Retargeting-Maßnahmen durchzuführen, ist vergleichsweise einfach, denn es gibt diverse Tools dafür. AdRoll und ReTargeter heißen zwei der führenden Unternehmen in diesem Bereich. Perfect Audience und Triggit bieten ähnliche Dienste an, spezialisieren sich dabei aber auf Facebook-Werbung. Alles außer Facebook-Werbung kann – natürlich – Google, an dessen Beispiel ich nun kurz erklären möchte, wie solche Kampagnen erstellt werden.

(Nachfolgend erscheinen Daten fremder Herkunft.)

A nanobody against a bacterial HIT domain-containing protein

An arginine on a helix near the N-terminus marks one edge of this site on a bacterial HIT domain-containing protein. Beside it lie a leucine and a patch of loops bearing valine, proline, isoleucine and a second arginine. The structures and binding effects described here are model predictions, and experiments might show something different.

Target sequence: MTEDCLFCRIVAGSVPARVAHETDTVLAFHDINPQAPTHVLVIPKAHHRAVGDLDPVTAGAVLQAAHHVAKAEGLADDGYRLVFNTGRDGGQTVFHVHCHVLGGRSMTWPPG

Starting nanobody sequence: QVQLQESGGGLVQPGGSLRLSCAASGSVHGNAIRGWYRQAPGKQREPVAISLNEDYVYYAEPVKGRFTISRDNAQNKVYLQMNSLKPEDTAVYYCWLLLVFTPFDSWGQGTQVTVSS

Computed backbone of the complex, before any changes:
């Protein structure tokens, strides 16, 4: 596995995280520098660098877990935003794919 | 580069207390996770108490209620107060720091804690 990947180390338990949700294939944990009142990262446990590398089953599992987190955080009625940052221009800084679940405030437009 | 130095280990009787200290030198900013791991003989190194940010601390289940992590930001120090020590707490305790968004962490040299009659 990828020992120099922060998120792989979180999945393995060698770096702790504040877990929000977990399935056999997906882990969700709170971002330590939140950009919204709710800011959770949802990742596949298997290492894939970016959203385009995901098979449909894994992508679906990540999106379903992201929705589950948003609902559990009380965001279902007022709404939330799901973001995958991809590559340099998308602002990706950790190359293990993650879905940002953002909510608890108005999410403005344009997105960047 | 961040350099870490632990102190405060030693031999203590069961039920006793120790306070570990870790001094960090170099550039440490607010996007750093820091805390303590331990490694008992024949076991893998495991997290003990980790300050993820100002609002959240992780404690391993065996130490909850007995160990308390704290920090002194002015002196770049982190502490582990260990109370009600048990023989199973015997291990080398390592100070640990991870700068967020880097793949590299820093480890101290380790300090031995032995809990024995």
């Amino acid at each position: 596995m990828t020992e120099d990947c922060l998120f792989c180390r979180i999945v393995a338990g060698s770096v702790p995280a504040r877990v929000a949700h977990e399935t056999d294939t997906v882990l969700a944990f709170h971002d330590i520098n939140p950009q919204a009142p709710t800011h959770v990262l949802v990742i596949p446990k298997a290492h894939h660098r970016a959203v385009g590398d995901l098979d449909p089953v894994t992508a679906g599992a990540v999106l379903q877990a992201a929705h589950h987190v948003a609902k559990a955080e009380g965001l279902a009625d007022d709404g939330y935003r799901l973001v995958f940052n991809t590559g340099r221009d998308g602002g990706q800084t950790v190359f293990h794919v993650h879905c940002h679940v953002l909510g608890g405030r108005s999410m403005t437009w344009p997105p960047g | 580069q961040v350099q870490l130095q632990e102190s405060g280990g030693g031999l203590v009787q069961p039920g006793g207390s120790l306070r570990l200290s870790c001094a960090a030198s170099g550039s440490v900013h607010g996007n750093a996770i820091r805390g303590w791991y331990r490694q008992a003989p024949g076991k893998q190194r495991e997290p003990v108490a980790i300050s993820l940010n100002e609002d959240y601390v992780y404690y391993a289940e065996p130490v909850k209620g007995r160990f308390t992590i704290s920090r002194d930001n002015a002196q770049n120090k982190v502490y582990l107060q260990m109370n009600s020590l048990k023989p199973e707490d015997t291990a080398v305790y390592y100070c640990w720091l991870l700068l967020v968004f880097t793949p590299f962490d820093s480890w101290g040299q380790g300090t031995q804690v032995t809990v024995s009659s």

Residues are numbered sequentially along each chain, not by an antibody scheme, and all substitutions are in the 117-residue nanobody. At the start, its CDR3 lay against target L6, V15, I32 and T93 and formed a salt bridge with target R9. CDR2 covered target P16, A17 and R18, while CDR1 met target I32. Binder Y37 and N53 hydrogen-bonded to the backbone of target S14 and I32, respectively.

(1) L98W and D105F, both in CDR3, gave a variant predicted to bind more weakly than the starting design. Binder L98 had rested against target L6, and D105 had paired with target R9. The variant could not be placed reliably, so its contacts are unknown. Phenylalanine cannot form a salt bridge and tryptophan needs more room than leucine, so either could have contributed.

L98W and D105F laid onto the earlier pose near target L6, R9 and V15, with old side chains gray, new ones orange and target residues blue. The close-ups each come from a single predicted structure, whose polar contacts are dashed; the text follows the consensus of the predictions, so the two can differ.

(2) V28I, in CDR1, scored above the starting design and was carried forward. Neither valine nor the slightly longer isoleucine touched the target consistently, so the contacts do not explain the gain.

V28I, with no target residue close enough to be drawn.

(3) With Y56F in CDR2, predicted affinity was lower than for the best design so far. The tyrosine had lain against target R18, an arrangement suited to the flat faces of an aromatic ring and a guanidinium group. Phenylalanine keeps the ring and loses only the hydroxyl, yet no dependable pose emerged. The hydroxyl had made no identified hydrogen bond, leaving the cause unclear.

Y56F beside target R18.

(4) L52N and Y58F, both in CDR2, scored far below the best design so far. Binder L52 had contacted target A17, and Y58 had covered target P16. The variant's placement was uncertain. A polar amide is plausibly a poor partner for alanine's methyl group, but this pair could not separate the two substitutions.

Im ersten Schritt müssen die vorhandenen Google-Analytics– und -AdWords-Konten verbunden werden, denn Sie brauchen die Daten beider Dienste. Mit dem in Analytics erfassten Surf-Verhalten Ihrer Nutzer erstellen Sie Listen, nach denen Sie die Kunden sortieren können. Zum Beispiel könnte eine Liste aus Nutzern bestehen, die schon etwas in den Warenkorb gelegt oder die Kontakt-Seite aufgerufen haben, ihre Bestellung oder Anfrage dann aber nicht abschicken wollten. Sie können aber auch jeden anderen Parameter als Aufnahmekriterium für Ihre Nutzerliste verwenden – Herkunft, Altersgruppe, Verweildauer auf der Seite, benutztes Endgerät, Bildschirmgröße… An diese sorgfältig ausgewählte Zielgruppe richten Sie anschließend Ihre maßgeschneiderte Kampagne: Rabatte, Aktionen, Produktempfehlungen, was auch immer Ihr Ziel ist. Bei AdWords buchen Sie dann die entsprechenden Anzeigen im Google-Display-Netzwerk, die Ihre ausgewählten Nutzer dann beim Surfen auf anderen Seiten angezeigt bekommen. Entsprechend groß sollte freilich Ihre angelegte Liste sein, damit sich die Aktion wirklich lohnt.

Worauf muss ich achten?

In Ihrem eigenen Interesse sollten Sie bei der Planung und Umsetzung zwei wichtige Dinge beachten. Andernfalls kann Sie das Kunden kosten oder juristische Schwierigkeiten einbringen.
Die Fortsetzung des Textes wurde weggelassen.